一道遁光划破天际,女仙菡芝仙驾驭雪羽苍鹰降临,浩瀚威压如泰山压顶笼罩全城。
寻常百姓尚未察觉异样,修行之人却遭了殃——武者气血翻腾,文人念力凝滞,修士法力紊乱。
修为越深,反噬愈烈。
李靖与殷夫人面色骤变。
”李靖速来见我!”
总兵府内,夫妻对视一眼,神色凝重地登上城楼。
李靖抱拳道:”陈塘关总兵拜见仙姑,不知仙驾何来?”
雪鹰背上的菡芝仙冷面如霜,掷下震天箭厉声道:”吾乃截教菡芝仙!此物可是你陈塘关之物?”
见到箭矢,李靖夫妇俱惊。
菡芝仙见状冷笑:”既识此箭,便不算冤枉你们。
”随即道出震天箭射杀其童子的经过。
那童子虽未正式拜师,实为衣钵传人,如今枉死岂能甘休?
李靖额头沁汗,躬身解释:”乾坤弓自轩辕时代便无人能开,恳请仙姑宽限时日查证 。
”见其言辞恳切,菡芝仙终是颔首:”一月为期。
若不能交代清楚,休怪血洗陈塘关!”说罢乘鹰而去。
望着远去的身影,夫妇长舒一口气。
回府途中,二人心知此事蹊跷——沉寂万年的神弓突然现世,不是哪咤惹祸,便是城中来了高人。
陈塘关总兵府内,李靖与殷十娘听闻乾坤弓确是哪咤拉开,最后一丝侥幸彻底粉碎。
二人面色陡变,既惊且怒。
”你这孽障闯下大祸!”李靖厉声呵斥。
他深知此子虽顽劣不堪,却是天生金仙之体,上古圣贤与之相比亦黯然失色。
平素对这幼子寄予厚望,却不料其实力愈强,惹祸愈甚。
前番大闹陈塘关已令百姓怨声载道,如今更射杀截教仙童——东海乃截教根基之地,此事稍有不慎,恐将累及全城。
”那菡芝仙好没道理!”哪咤愤然辩解,”小爷不过随手射箭,岂知伤着何人?,倒要谢我替天行道!”言罢更怒,暗忖若再见那仙姑,定要用乾坤圈教训。

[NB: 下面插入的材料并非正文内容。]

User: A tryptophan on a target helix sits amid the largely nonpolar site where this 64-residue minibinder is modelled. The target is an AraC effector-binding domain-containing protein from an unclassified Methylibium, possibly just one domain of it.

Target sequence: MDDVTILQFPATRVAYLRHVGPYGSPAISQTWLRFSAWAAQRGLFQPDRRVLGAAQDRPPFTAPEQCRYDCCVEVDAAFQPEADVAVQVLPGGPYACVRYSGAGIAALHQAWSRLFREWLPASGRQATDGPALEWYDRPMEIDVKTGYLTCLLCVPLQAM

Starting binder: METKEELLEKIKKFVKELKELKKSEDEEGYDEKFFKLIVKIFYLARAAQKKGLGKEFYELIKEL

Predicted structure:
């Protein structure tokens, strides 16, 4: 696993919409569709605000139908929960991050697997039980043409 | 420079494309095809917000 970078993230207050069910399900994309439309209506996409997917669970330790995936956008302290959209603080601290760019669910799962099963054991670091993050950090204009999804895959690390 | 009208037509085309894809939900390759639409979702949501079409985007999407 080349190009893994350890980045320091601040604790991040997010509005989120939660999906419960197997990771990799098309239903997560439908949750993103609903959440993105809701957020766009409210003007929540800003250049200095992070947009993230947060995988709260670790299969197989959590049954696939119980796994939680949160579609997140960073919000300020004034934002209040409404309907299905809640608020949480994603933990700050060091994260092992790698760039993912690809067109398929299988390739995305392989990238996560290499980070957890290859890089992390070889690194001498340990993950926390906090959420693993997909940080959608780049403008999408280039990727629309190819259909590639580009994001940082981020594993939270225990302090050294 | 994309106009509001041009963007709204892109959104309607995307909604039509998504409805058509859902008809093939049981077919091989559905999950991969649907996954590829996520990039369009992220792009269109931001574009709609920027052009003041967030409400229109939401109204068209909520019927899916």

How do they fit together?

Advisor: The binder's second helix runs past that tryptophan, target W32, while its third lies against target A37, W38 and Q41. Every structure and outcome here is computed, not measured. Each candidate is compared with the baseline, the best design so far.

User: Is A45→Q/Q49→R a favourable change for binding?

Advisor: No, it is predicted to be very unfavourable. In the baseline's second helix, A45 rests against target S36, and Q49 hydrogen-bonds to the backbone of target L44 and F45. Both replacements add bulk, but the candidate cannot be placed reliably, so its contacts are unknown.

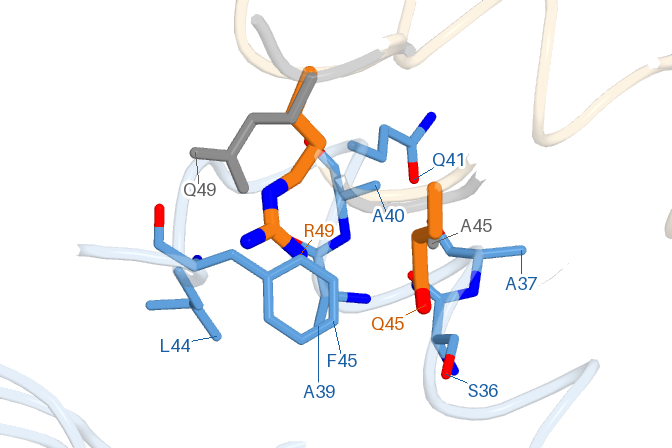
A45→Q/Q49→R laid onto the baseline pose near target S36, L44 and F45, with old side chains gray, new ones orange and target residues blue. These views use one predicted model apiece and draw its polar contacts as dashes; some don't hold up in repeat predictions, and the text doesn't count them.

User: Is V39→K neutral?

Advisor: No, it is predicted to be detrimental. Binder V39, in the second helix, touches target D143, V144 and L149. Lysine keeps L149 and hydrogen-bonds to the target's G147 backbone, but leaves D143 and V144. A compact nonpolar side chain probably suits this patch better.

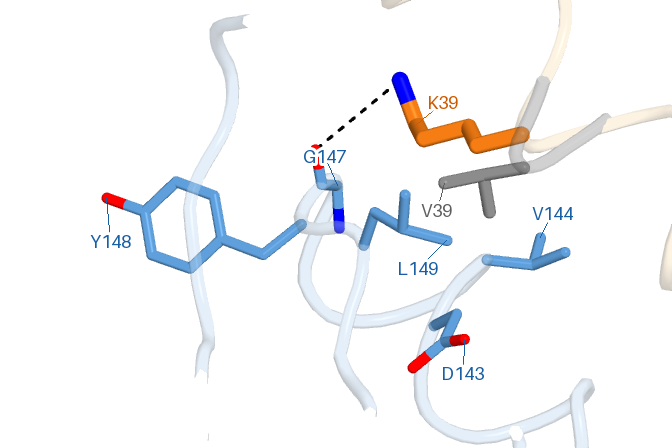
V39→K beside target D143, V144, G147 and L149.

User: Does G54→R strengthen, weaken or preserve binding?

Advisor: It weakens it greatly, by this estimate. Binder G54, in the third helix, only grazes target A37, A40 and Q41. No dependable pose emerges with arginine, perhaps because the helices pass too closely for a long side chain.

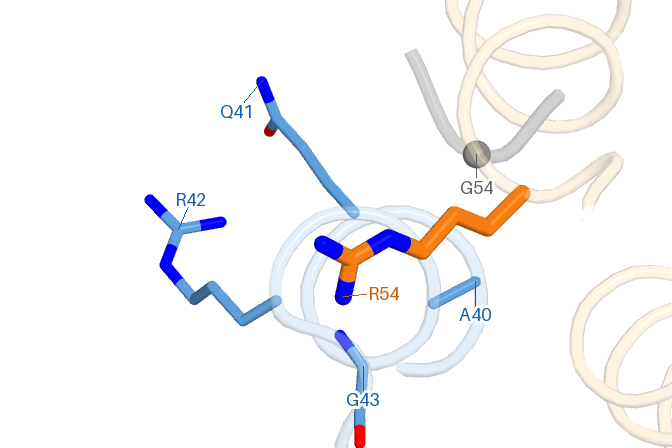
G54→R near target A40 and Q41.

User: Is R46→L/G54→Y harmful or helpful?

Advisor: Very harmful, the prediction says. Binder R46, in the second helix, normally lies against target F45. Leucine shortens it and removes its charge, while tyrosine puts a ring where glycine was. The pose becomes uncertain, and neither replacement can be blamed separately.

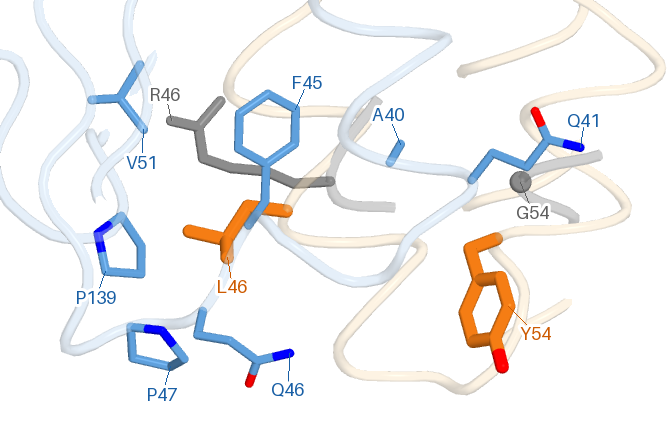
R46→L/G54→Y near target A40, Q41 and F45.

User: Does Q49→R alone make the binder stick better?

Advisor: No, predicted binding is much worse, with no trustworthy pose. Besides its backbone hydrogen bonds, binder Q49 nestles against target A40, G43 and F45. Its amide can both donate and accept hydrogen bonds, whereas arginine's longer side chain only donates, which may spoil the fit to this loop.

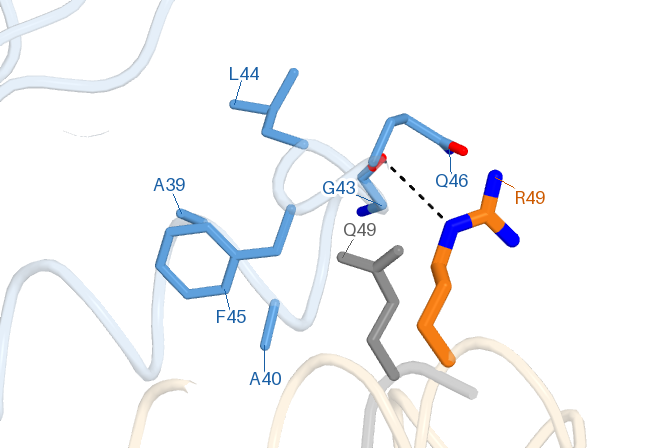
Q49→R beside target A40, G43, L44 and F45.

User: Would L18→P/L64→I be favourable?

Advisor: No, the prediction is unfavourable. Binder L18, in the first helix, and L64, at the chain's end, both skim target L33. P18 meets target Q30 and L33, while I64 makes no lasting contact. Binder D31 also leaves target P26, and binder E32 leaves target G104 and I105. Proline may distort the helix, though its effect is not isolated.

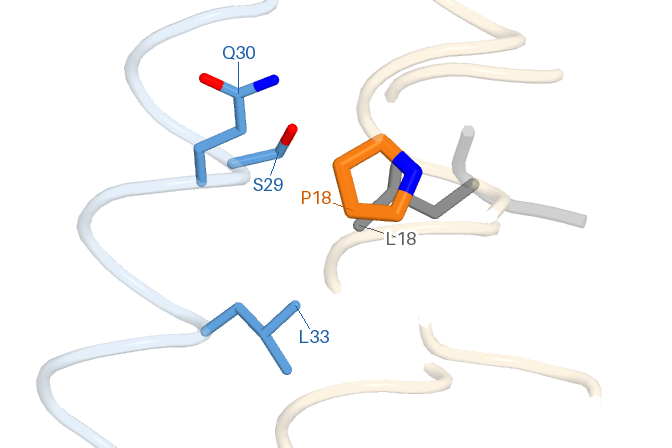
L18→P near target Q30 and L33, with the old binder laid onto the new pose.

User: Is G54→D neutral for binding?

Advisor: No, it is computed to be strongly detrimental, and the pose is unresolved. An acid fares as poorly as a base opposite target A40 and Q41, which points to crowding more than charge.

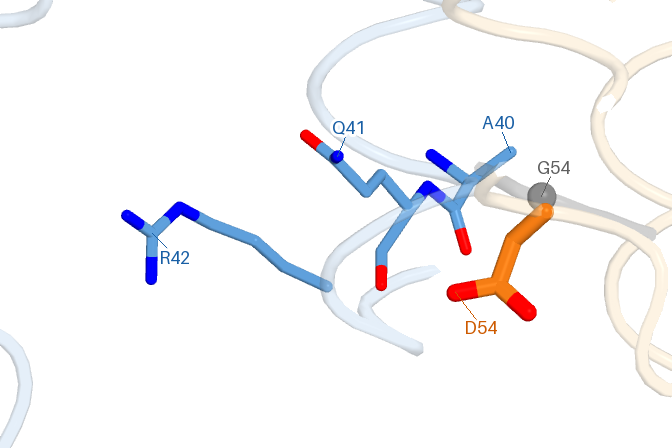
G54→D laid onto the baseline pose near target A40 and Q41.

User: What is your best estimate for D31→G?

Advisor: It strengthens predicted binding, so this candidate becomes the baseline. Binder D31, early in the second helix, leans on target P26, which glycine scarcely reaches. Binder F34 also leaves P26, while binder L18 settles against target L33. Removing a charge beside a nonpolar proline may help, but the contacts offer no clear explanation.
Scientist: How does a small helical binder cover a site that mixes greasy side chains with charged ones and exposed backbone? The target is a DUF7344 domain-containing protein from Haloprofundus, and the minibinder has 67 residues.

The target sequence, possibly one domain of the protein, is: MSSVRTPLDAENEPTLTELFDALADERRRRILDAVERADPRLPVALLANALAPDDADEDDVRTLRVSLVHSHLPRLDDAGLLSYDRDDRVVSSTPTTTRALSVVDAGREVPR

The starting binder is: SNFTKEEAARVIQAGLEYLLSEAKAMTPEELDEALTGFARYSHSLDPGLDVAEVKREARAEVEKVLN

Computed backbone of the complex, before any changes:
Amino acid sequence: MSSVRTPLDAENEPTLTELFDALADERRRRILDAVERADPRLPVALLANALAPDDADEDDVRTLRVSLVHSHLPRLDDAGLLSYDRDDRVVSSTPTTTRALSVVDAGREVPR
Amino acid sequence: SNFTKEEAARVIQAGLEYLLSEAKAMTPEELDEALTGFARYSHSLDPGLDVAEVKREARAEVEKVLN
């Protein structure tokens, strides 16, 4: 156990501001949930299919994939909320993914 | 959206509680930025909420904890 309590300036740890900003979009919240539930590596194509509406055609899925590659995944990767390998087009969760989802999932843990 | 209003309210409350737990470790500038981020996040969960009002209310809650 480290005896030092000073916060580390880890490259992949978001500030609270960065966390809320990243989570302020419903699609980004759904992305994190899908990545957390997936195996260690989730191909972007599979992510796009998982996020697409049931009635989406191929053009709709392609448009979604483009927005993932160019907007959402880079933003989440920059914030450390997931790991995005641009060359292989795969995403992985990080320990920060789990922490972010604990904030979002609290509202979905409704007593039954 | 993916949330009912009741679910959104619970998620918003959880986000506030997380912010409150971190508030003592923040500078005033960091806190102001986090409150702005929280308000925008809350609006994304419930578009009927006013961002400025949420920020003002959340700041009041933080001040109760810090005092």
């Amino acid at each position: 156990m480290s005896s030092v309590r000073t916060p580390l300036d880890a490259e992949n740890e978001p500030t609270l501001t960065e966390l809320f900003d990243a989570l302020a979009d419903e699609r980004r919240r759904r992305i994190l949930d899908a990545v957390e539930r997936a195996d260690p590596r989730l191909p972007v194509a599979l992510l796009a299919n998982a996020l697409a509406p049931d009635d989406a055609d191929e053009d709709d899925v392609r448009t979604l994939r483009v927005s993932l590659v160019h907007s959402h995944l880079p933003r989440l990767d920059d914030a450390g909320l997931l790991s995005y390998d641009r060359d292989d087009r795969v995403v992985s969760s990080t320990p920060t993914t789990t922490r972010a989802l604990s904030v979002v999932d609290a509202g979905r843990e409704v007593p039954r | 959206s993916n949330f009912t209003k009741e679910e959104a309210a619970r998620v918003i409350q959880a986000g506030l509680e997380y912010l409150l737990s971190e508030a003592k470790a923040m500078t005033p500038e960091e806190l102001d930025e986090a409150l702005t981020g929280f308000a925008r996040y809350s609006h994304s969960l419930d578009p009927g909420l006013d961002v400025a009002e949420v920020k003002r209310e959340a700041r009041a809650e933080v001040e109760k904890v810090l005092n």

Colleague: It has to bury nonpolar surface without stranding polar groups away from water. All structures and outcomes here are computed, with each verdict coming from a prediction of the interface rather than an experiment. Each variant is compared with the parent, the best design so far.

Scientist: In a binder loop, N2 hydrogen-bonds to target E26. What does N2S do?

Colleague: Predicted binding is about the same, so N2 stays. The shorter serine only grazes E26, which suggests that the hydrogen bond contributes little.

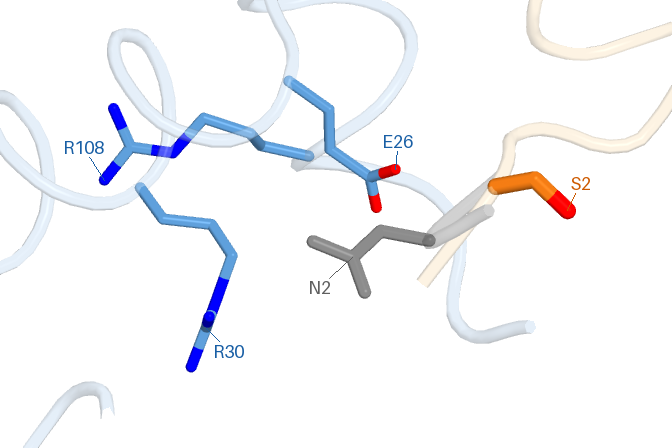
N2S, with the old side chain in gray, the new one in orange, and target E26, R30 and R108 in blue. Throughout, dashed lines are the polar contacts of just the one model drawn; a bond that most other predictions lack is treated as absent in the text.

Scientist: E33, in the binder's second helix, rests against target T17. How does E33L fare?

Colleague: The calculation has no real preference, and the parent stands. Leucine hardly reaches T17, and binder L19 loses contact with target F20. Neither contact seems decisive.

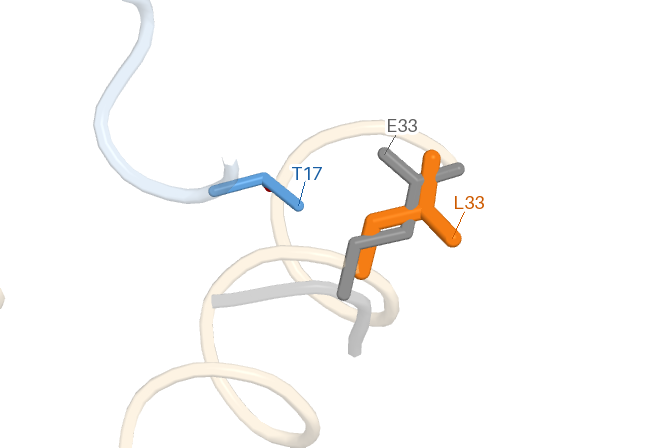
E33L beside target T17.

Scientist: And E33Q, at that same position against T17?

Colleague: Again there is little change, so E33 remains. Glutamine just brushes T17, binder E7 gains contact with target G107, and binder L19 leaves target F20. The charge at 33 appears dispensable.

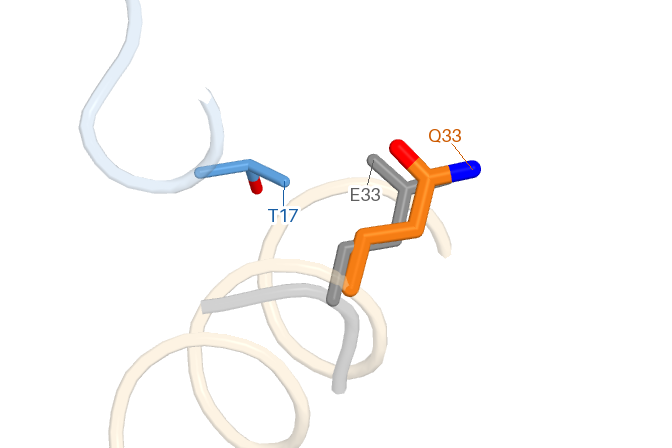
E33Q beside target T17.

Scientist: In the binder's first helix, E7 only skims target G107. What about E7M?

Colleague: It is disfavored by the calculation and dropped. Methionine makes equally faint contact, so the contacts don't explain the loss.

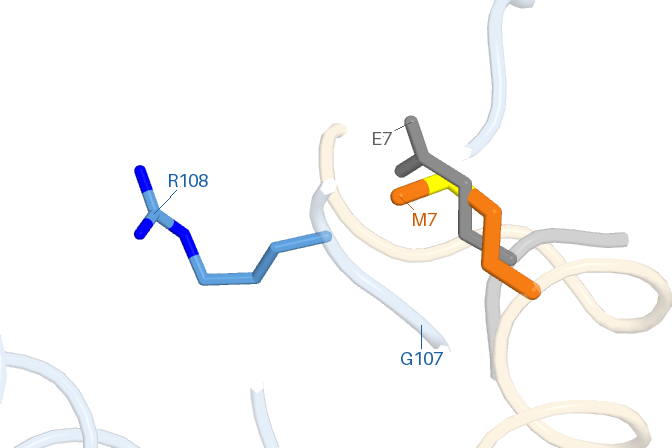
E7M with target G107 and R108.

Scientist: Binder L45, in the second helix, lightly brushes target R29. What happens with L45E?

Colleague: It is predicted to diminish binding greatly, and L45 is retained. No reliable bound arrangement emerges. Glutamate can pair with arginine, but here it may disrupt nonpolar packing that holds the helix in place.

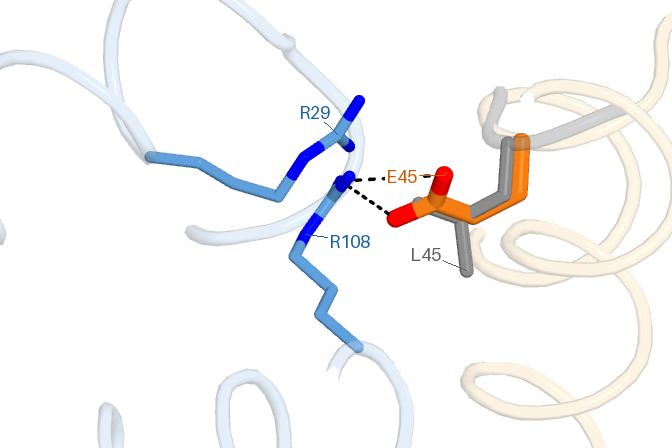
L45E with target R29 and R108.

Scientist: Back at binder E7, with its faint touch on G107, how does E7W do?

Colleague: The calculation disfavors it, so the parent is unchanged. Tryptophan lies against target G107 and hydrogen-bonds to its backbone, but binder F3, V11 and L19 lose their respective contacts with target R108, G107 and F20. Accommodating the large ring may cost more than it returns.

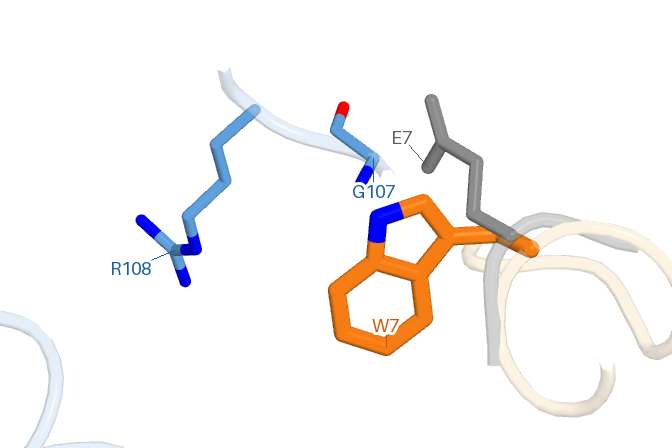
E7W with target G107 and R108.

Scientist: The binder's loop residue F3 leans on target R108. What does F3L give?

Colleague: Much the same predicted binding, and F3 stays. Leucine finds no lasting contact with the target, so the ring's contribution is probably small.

”放肆!”李靖拍案而起,”截教乃圣人传承,菡芝仙必是大罗金仙,岂由你胡言!待仙姑再来,为父自当押你请罪。
”
殷十娘忽问:”你说射出两箭另一支”此言一出,三人俱静。
哪咤顿觉背脊生寒,当夜便借土遁直奔乾元山。
他虽狂妄却不愚钝,菡芝仙威压尚在眼前,唯有求援太乙真人方有转机。
次日,见哪咤离去,李靖夫妇神色复杂——既有如释重负之意,又含抉别之悲。
他们已决意为子担罪,这或是最后能为亲子所做之事。
几天过去,见没有仙人寻来,李靖和殷十娘松了口气——至少另一支震天箭没惹出祸事。
对于求助白骨洞仙人的念头,夫妇二人默契地打消了。
截教乃圣人门下,何必让恩人卷入因果?即便李靖曾动过心思,也被殷十娘坚决拦下。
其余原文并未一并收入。